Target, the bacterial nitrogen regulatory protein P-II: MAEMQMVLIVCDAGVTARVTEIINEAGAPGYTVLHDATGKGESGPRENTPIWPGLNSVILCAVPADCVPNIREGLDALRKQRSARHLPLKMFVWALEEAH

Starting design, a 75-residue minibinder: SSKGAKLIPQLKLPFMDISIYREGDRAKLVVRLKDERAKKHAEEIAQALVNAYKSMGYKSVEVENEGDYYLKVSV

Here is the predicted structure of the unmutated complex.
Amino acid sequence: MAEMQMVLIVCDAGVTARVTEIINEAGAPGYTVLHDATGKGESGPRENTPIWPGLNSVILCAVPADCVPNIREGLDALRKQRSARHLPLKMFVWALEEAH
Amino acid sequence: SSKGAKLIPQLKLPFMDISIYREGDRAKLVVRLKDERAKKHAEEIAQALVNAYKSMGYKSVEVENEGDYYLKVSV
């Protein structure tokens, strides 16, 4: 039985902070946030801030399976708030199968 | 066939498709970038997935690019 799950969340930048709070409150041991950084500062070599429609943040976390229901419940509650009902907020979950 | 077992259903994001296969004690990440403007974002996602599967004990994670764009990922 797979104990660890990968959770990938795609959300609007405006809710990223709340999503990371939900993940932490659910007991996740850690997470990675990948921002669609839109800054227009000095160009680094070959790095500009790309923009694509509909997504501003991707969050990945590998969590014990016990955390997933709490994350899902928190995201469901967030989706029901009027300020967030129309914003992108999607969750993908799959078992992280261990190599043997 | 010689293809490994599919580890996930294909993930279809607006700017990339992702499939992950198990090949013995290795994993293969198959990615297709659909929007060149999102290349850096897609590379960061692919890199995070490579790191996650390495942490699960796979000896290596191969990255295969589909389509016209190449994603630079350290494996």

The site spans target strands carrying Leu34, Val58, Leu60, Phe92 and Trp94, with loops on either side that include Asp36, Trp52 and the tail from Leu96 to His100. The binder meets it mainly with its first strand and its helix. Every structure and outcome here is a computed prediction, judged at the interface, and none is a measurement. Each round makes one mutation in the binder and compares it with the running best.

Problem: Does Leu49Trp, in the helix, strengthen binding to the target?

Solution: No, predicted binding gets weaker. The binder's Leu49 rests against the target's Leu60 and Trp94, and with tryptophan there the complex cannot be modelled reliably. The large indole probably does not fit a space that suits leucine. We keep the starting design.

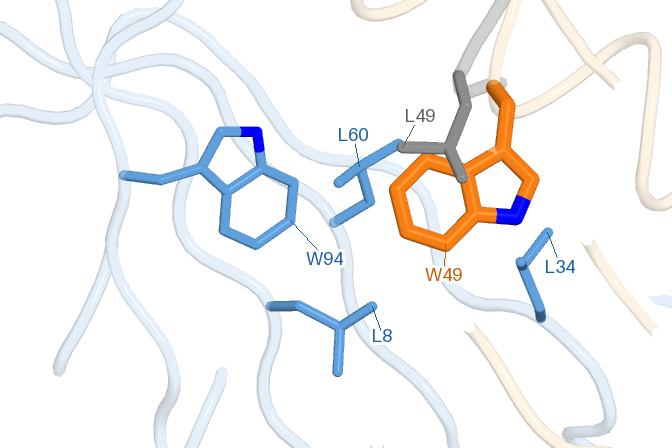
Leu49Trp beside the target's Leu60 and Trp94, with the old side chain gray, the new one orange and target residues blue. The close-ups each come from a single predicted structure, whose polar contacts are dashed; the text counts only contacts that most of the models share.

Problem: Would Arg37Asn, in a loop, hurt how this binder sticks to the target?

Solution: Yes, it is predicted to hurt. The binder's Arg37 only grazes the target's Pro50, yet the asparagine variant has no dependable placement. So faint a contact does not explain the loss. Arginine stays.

> **Exercise requirements**
All entries above must be repeated exactly; pictures are to be left out.

> **Your solution**
Target, the bacterial nitrogen regulatory protein P-II: MAEMQMVLIVCDAGVTARVTEIINEAGAPGYTVLHDATGKGESGPRENTPIWPGLNSVILCAVPADCVPNIREGLDALRKQRSARHLPLKMFVWALEEAH

Starting design, a 75-residue minibinder: SSKGAKLIPQLKLPFMDISIYREGDRAKLVVRLKDERAKKHAEEIAQALVNAYKSMGYKSVEVENEGDYYLKVSV

Here is the predicted structure of the unmutated complex.
Amino acid sequence: MAEMQMVLIVCDAGVTARVTEIINEAGAPGYTVLHDATGKGESGPRENTPIWPGLNSVILCAVPADCVPNIREGLDALRKQRSARHLPLKMFVWALEEAH
Amino acid sequence: SSKGAKLIPQLKLPFMDISIYREGDRAKLVVRLKDERAKKHAEEIAQALVNAYKSMGYKSVEVENEGDYYLKVSV
């Protein structure tokens, strides 16, 4: 039985902070946030801030399976708030199968 | 066939498709970038997935690019 799950969340930048709070409150041991950084500062070599429609943040976390229901419940509650009902907020979950 | 077992259903994001296969004690990440403007974002996602599967004990994670764009990922 797979104990660890990968959770990938795609959300609007405006809710990223709340999503990371939900993940932490659910007991996740850690997470990675990948921002669609839109800054227009000095160009680094070959790095500009790309923009694509509909997504501003991707969050990945590998969590014990016990955390997933709490994350899902928190995201469901967030989706029901009027300020967030129309914003992108999607969750993908799959078992992280261990190599043997 | 010689293809490994599919580890996930294909993930279809607006700017990339992702499939992950198990090949013995290795994993293969198959990615297709659909929007060149999102290349850096897609590379960061692919890199995070490579790191996650390495942490699960796979000896290596191969990255295969589909389509016209190449994603630079350290494996």

The site spans target strands carrying Leu34, Val58, Leu60, Phe92 and Trp94, with loops on either side that include Asp36, Trp52 and the tail from Leu96 to His100. The binder meets it mainly with its first strand and its helix. Every structure and outcome here is a computed prediction, judged at the interface, and none is a measurement. Each round makes one mutation in the binder and compares it with the running best.

Problem: Does Leu49Trp, in the helix, strengthen binding to the target?

Solution: No, predicted binding gets weaker. The binder's Leu49 rests against the target's Leu60 and Trp94, and with tryptophan there the complex cannot be modelled reliably. The large indole probably does not fit a space that suits leucine. We keep the starting design.

Leu49Trp beside the target's Leu60 and Trp94, with the old side chain gray, the new one orange and target residues blue. The close-ups each come from a single predicted structure, whose polar contacts are dashed; the text counts only contacts that most of the models share.

Problem: Would Arg37Asn, in a loop, hurt how this binder sticks to the target?

Solution: Yes, it is predicted to hurt. The binder's Arg37 only grazes the target's Pro50, yet the asparagine variant has no dependable placement. So faint a contact does not explain the loss. Arginine stays.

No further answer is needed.